I don't claim to have any special knowledge of the MTD subsystem, but I wonder if part of the problem with successfully writing the NAND memory involves choosing the proper block size for the device. Here is what I get if I "cat /proc/mtd":
$ cat /proc/mtd
dev: size erasesize name
mtd0: 00100000 00020000 "u-boot"
mtd1: 00400000 00020000 "uImage"
mtd2: 02000000 00020000 "rootfs"
mtd3: 0db00000 00020000 "data"
$
As you can see, the erase size (block size) of the NAND is rather large -- 0x20000 or 131072 bytes, or 256 512-byte blocks. 'dd' defaults to a 512-byte block.
I don't particularly want to mess with my NAND, but those of you who are might try using "dd bs=128K ...". If anyone does this, I'd be interested in hearing if it work, or changes things.
The other inherent problem with 'dd' is that its behavior upon encountering an error does not work well with NAND. My understanding is that NAND errors are to be expected, and when they are encountered, that block is skipped and the contents written to the next good block. But, 'dd' doesn't do this, and as far as I know, it has no way to deal with NAND write errors appropriately. Thus, it is a poor tool for this task.

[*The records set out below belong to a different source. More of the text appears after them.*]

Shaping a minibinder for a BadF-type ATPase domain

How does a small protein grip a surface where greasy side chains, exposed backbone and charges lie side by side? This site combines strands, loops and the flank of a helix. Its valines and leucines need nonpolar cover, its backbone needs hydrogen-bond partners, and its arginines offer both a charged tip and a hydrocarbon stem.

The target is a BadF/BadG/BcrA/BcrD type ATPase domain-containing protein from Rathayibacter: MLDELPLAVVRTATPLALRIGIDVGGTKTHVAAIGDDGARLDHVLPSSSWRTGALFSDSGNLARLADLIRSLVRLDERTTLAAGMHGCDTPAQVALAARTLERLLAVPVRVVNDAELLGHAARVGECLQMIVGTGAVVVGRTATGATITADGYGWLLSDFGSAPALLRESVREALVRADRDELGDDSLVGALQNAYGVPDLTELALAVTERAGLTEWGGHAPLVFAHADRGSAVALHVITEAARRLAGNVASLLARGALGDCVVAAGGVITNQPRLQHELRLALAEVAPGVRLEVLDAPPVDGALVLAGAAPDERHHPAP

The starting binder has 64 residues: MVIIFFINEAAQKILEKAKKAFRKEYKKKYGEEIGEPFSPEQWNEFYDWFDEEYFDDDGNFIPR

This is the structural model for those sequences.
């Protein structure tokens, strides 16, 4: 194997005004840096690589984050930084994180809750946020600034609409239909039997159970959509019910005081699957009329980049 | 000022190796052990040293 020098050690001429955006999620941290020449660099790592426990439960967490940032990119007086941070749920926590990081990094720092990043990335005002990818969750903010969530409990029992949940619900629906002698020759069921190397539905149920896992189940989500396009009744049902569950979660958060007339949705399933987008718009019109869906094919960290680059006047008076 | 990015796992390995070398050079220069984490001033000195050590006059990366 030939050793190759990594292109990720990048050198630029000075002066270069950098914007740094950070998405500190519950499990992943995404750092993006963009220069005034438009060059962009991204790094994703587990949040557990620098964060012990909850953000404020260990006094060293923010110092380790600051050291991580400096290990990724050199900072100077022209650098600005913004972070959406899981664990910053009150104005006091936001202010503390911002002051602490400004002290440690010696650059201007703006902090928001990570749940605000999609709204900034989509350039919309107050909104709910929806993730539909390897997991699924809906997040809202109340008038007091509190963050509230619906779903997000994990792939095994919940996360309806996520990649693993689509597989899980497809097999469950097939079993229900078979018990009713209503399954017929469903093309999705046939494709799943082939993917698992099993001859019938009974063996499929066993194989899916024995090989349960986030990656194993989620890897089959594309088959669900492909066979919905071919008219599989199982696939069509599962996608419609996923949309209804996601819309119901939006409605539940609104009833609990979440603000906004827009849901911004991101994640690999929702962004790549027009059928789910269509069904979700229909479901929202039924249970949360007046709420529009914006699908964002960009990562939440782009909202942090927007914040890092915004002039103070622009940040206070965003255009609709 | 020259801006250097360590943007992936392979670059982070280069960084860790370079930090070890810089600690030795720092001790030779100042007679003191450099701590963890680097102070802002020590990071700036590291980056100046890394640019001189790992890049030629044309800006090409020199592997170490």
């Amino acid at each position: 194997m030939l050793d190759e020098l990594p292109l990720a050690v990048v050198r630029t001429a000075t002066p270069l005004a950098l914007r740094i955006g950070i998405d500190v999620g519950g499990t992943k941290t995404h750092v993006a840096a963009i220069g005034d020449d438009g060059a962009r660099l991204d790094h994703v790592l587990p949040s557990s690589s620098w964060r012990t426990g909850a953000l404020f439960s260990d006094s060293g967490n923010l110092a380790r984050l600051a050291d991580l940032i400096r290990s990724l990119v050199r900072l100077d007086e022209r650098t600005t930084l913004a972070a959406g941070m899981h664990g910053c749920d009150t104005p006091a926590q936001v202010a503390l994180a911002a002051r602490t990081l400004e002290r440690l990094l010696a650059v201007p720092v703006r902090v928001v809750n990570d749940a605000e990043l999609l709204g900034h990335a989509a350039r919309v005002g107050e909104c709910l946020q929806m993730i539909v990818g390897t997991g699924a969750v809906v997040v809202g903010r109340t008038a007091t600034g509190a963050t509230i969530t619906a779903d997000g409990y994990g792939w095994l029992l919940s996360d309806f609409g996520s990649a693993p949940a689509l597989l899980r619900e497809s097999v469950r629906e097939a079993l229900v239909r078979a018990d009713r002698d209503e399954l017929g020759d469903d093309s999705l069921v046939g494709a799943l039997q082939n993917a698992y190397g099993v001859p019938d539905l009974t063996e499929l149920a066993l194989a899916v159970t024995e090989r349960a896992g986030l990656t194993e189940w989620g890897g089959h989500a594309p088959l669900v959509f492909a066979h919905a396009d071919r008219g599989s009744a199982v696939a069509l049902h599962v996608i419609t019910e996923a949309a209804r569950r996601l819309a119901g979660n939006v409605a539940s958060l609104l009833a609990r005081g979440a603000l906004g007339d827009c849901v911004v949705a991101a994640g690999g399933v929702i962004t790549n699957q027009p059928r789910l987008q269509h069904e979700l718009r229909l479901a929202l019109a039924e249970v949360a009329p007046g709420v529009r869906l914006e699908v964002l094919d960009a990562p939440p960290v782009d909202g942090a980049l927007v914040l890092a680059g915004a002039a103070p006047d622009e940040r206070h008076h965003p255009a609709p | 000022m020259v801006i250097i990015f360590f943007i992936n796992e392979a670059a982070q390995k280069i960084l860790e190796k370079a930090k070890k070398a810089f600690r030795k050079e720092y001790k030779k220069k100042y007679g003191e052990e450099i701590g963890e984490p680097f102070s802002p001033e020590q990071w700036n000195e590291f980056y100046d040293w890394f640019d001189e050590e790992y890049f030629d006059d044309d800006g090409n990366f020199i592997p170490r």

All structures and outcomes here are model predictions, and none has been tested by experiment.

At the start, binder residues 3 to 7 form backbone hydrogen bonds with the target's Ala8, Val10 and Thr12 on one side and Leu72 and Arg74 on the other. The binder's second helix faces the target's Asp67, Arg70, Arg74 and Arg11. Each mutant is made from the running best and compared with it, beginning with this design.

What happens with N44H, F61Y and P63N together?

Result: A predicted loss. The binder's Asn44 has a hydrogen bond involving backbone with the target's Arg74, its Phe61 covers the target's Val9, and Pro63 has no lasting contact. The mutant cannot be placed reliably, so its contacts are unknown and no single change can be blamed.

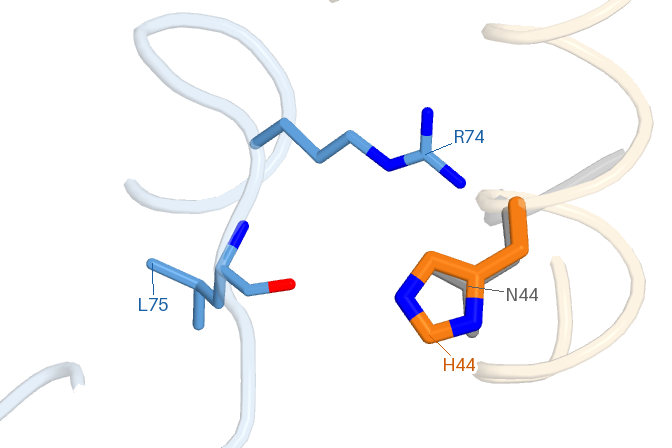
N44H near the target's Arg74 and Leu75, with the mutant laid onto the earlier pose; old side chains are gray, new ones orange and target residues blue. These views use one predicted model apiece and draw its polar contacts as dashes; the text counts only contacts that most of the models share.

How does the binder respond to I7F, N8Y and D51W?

Again, I have no special knowledge of how the MTD subsystem is implemented in practice, so this may not be the problem at all. Perhaps the subsystem handles 512-byte writes. Perhaps it silently handles NAND block errors. It would be nice is someone who knew would answer us here. This is where I'd start looking, though, if I were trying to investigate this problem.